Supplied information
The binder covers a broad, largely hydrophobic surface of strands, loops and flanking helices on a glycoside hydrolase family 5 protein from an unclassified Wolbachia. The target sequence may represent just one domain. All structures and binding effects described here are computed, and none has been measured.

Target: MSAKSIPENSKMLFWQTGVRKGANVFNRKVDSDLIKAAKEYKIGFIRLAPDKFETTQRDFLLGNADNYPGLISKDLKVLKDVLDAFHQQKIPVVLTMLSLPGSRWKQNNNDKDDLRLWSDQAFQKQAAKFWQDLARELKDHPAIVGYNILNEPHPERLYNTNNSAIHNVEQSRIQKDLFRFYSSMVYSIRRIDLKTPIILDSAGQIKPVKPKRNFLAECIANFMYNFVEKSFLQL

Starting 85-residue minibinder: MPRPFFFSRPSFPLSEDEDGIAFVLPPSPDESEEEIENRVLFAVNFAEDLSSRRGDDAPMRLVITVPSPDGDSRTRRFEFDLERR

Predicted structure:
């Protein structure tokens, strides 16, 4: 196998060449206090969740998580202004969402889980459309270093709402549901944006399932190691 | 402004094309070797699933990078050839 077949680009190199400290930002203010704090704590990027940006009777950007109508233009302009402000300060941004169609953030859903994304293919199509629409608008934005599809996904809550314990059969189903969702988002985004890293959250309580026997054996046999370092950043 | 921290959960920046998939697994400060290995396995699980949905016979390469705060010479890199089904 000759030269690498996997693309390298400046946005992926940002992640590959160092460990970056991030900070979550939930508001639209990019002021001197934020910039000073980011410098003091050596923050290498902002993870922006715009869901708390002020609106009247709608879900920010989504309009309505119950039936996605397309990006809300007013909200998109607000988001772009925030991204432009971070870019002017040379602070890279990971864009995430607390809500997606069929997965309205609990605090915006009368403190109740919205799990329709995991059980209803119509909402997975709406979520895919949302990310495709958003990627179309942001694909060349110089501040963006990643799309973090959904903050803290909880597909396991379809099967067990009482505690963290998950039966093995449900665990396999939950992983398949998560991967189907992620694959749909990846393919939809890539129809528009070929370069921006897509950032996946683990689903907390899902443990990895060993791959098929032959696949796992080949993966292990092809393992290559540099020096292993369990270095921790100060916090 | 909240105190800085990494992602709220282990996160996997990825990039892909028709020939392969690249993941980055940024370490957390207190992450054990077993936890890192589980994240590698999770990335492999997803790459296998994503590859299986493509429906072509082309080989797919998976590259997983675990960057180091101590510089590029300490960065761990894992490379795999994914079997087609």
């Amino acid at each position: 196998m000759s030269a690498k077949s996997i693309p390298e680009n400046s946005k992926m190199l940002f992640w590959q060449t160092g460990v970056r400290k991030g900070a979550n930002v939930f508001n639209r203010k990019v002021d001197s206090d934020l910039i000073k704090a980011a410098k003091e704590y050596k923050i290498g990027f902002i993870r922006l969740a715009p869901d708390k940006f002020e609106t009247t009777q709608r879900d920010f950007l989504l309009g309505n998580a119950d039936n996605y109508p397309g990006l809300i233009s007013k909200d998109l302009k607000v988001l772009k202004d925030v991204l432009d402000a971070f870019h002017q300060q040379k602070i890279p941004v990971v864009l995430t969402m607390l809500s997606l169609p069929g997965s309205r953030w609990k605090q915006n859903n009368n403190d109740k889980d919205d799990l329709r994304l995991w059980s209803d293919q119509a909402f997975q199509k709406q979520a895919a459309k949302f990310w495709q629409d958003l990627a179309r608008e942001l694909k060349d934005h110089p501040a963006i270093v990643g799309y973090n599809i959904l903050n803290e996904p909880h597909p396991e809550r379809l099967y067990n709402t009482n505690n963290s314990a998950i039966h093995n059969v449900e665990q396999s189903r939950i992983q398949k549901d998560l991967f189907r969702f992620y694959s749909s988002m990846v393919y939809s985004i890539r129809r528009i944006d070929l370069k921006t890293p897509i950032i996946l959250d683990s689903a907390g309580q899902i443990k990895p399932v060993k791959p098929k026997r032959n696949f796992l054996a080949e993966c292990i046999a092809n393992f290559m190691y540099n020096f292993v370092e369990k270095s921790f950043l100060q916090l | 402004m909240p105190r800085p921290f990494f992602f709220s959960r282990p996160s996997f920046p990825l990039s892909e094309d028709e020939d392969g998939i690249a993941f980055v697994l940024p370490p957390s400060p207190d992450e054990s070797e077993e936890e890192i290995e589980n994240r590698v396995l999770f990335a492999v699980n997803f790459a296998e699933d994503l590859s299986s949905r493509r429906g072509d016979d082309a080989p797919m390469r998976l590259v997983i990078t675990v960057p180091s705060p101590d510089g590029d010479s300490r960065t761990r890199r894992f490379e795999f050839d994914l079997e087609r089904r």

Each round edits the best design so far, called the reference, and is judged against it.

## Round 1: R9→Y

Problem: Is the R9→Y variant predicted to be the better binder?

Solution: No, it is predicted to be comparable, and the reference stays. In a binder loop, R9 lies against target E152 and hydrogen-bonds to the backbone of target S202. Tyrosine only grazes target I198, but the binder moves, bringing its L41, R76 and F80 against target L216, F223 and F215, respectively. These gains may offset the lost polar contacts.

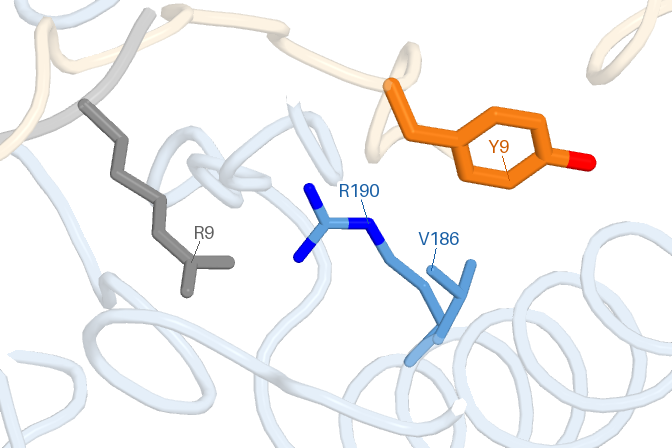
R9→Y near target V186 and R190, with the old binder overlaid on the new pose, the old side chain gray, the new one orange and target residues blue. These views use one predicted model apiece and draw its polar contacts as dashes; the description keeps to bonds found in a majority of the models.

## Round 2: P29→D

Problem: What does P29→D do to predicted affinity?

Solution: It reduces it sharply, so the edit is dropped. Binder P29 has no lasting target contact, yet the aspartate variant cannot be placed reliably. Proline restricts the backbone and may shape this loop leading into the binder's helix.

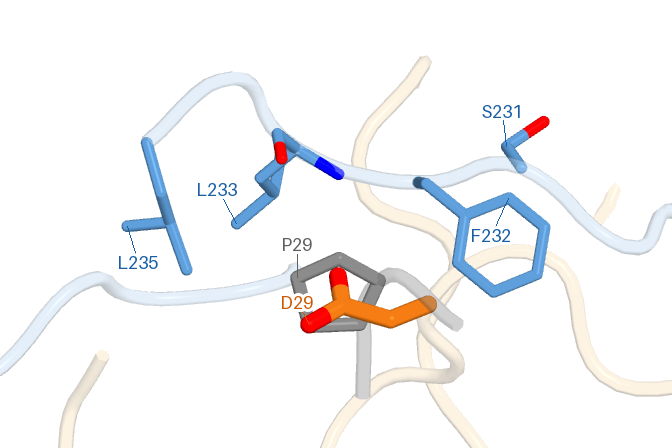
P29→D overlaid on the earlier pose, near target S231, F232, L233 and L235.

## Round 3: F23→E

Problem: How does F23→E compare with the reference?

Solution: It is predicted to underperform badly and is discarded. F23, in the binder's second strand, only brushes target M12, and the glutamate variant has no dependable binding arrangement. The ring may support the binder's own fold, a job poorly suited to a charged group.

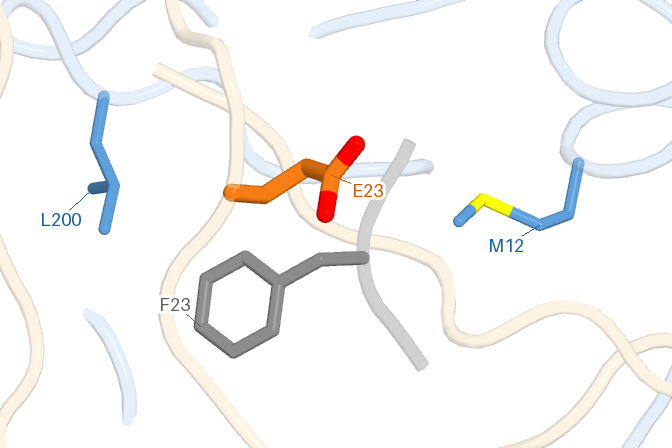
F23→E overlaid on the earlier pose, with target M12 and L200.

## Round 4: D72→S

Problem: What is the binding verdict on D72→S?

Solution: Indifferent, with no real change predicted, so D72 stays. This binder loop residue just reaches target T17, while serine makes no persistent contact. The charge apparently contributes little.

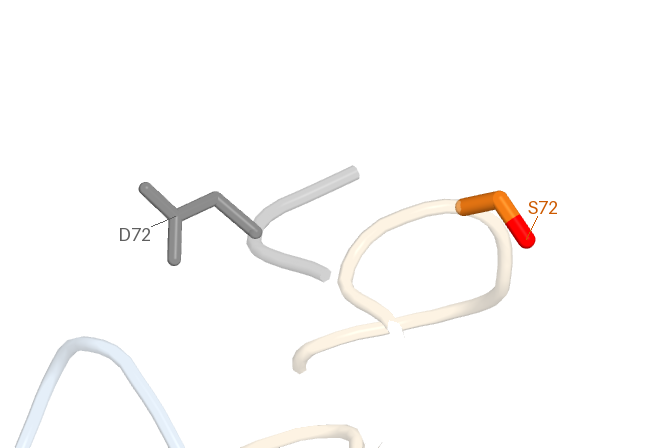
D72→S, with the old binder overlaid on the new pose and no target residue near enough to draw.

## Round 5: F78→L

Aim of the exercise
Text only, please: give the listing again word for word with no images.

Result for this exercise
The binder covers a broad, largely hydrophobic surface of strands, loops and flanking helices on a glycoside hydrolase family 5 protein from an unclassified Wolbachia. The target sequence may represent just one domain. All structures and binding effects described here are computed, and none has been measured.

Target: MSAKSIPENSKMLFWQTGVRKGANVFNRKVDSDLIKAAKEYKIGFIRLAPDKFETTQRDFLLGNADNYPGLISKDLKVLKDVLDAFHQQKIPVVLTMLSLPGSRWKQNNNDKDDLRLWSDQAFQKQAAKFWQDLARELKDHPAIVGYNILNEPHPERLYNTNNSAIHNVEQSRIQKDLFRFYSSMVYSIRRIDLKTPIILDSAGQIKPVKPKRNFLAECIANFMYNFVEKSFLQL

Starting 85-residue minibinder: MPRPFFFSRPSFPLSEDEDGIAFVLPPSPDESEEEIENRVLFAVNFAEDLSSRRGDDAPMRLVITVPSPDGDSRTRRFEFDLERR

Predicted structure:
């Protein structure tokens, strides 16, 4: 196998060449206090969740998580202004969402889980459309270093709402549901944006399932190691 | 402004094309070797699933990078050839 077949680009190199400290930002203010704090704590990027940006009777950007109508233009302009402000300060941004169609953030859903994304293919199509629409608008934005599809996904809550314990059969189903969702988002985004890293959250309580026997054996046999370092950043 | 921290959960920046998939697994400060290995396995699980949905016979390469705060010479890199089904 000759030269690498996997693309390298400046946005992926940002992640590959160092460990970056991030900070979550939930508001639209990019002021001197934020910039000073980011410098003091050596923050290498902002993870922006715009869901708390002020609106009247709608879900920010989504309009309505119950039936996605397309990006809300007013909200998109607000988001772009925030991204432009971070870019002017040379602070890279990971864009995430607390809500997606069929997965309205609990605090915006009368403190109740919205799990329709995991059980209803119509909402997975709406979520895919949302990310495709958003990627179309942001694909060349110089501040963006990643799309973090959904903050803290909880597909396991379809099967067990009482505690963290998950039966093995449900665990396999939950992983398949998560991967189907992620694959749909990846393919939809890539129809528009070929370069921006897509950032996946683990689903907390899902443990990895060993791959098929032959696949796992080949993966292990092809393992290559540099020096292993369990270095921790100060916090 | 909240105190800085990494992602709220282990996160996997990825990039892909028709020939392969690249993941980055940024370490957390207190992450054990077993936890890192589980994240590698999770990335492999997803790459296998994503590859299986493509429906072509082309080989797919998976590259997983675990960057180091101590510089590029300490960065761990894992490379795999994914079997087609």
């Amino acid at each position: 196998m000759s030269a690498k077949s996997i693309p390298e680009n400046s946005k992926m190199l940002f992640w590959q060449t160092g460990v970056r400290k991030g900070a979550n930002v939930f508001n639209r203010k990019v002021d001197s206090d934020l910039i000073k704090a980011a410098k003091e704590y050596k923050i290498g990027f902002i993870r922006l969740a715009p869901d708390k940006f002020e609106t009247t009777q709608r879900d920010f950007l989504l309009g309505n998580a119950d039936n996605y109508p397309g990006l809300i233009s007013k909200d998109l302009k607000v988001l772009k202004d925030v991204l432009d402000a971070f870019h002017q300060q040379k602070i890279p941004v990971v864009l995430t969402m607390l809500s997606l169609p069929g997965s309205r953030w609990k605090q915006n859903n009368n403190d109740k889980d919205d799990l329709r994304l995991w059980s209803d293919q119509a909402f997975q199509k709406q979520a895919a459309k949302f990310w495709q629409d958003l990627a179309r608008e942001l694909k060349d934005h110089p501040a963006i270093v990643g799309y973090n599809i959904l903050n803290e996904p909880h597909p396991e809550r379809l099967y067990n709402t009482n505690n963290s314990a998950i039966h093995n059969v449900e665990q396999s189903r939950i992983q398949k549901d998560l991967f189907r969702f992620y694959s749909s988002m990846v393919y939809s985004i890539r129809r528009i944006d070929l370069k921006t890293p897509i950032i996946l959250d683990s689903a907390g309580q899902i443990k990895p399932v060993k791959p098929k026997r032959n696949f796992l054996a080949e993966c292990i046999a092809n393992f290559m190691y540099n020096f292993v370092e369990k270095s921790f950043l100060q916090l | 402004m909240p105190r800085p921290f990494f992602f709220s959960r282990p996160s996997f920046p990825l990039s892909e094309d028709e020939d392969g998939i690249a993941f980055v697994l940024p370490p957390s400060p207190d992450e054990s070797e077993e936890e890192i290995e589980n994240r590698v396995l999770f990335a492999v699980n997803f790459a296998e699933d994503l590859s299986s949905r493509r429906g072509d016979d082309a080989p797919m390469r998976l590259v997983i990078t675990v960057p180091s705060p101590d510089g590029d010479s300490r960065t761990r890199r894992f490379e795999f050839d994914l079997e087609r089904r």

Each round edits the best design so far, called the reference, and is judged against it.

## Round 1: R9→Y

Problem: Is the R9→Y variant predicted to be the better binder?

Solution: No, it is predicted to be comparable, and the reference stays. In a binder loop, R9 lies against target E152 and hydrogen-bonds to the backbone of target S202. Tyrosine only grazes target I198, but the binder moves, bringing its L41, R76 and F80 against target L216, F223 and F215, respectively. These gains may offset the lost polar contacts.

R9→Y near target V186 and R190, with the old binder overlaid on the new pose, the old side chain gray, the new one orange and target residues blue. These views use one predicted model apiece and draw its polar contacts as dashes; the description keeps to bonds found in a majority of the models.

## Round 2: P29→D

Problem: What does P29→D do to predicted affinity?

Solution: It reduces it sharply, so the edit is dropped. Binder P29 has no lasting target contact, yet the aspartate variant cannot be placed reliably. Proline restricts the backbone and may shape this loop leading into the binder's helix.

P29→D overlaid on the earlier pose, near target S231, F232, L233 and L235.

## Round 3: F23→E

Problem: How does F23→E compare with the reference?

Solution: It is predicted to underperform badly and is discarded. F23, in the binder's second strand, only brushes target M12, and the glutamate variant has no dependable binding arrangement. The ring may support the binder's own fold, a job poorly suited to a charged group.

F23→E overlaid on the earlier pose, with target M12 and L200.

## Round 4: D72→S

Problem: What is the binding verdict on D72→S?

Solution: Indifferent, with no real change predicted, so D72 stays. This binder loop residue just reaches target T17, while serine makes no persistent contact. The charge apparently contributes little.

D72→S, with the old binder overlaid on the new pose and no target residue near enough to draw.

## Round 5: F78→L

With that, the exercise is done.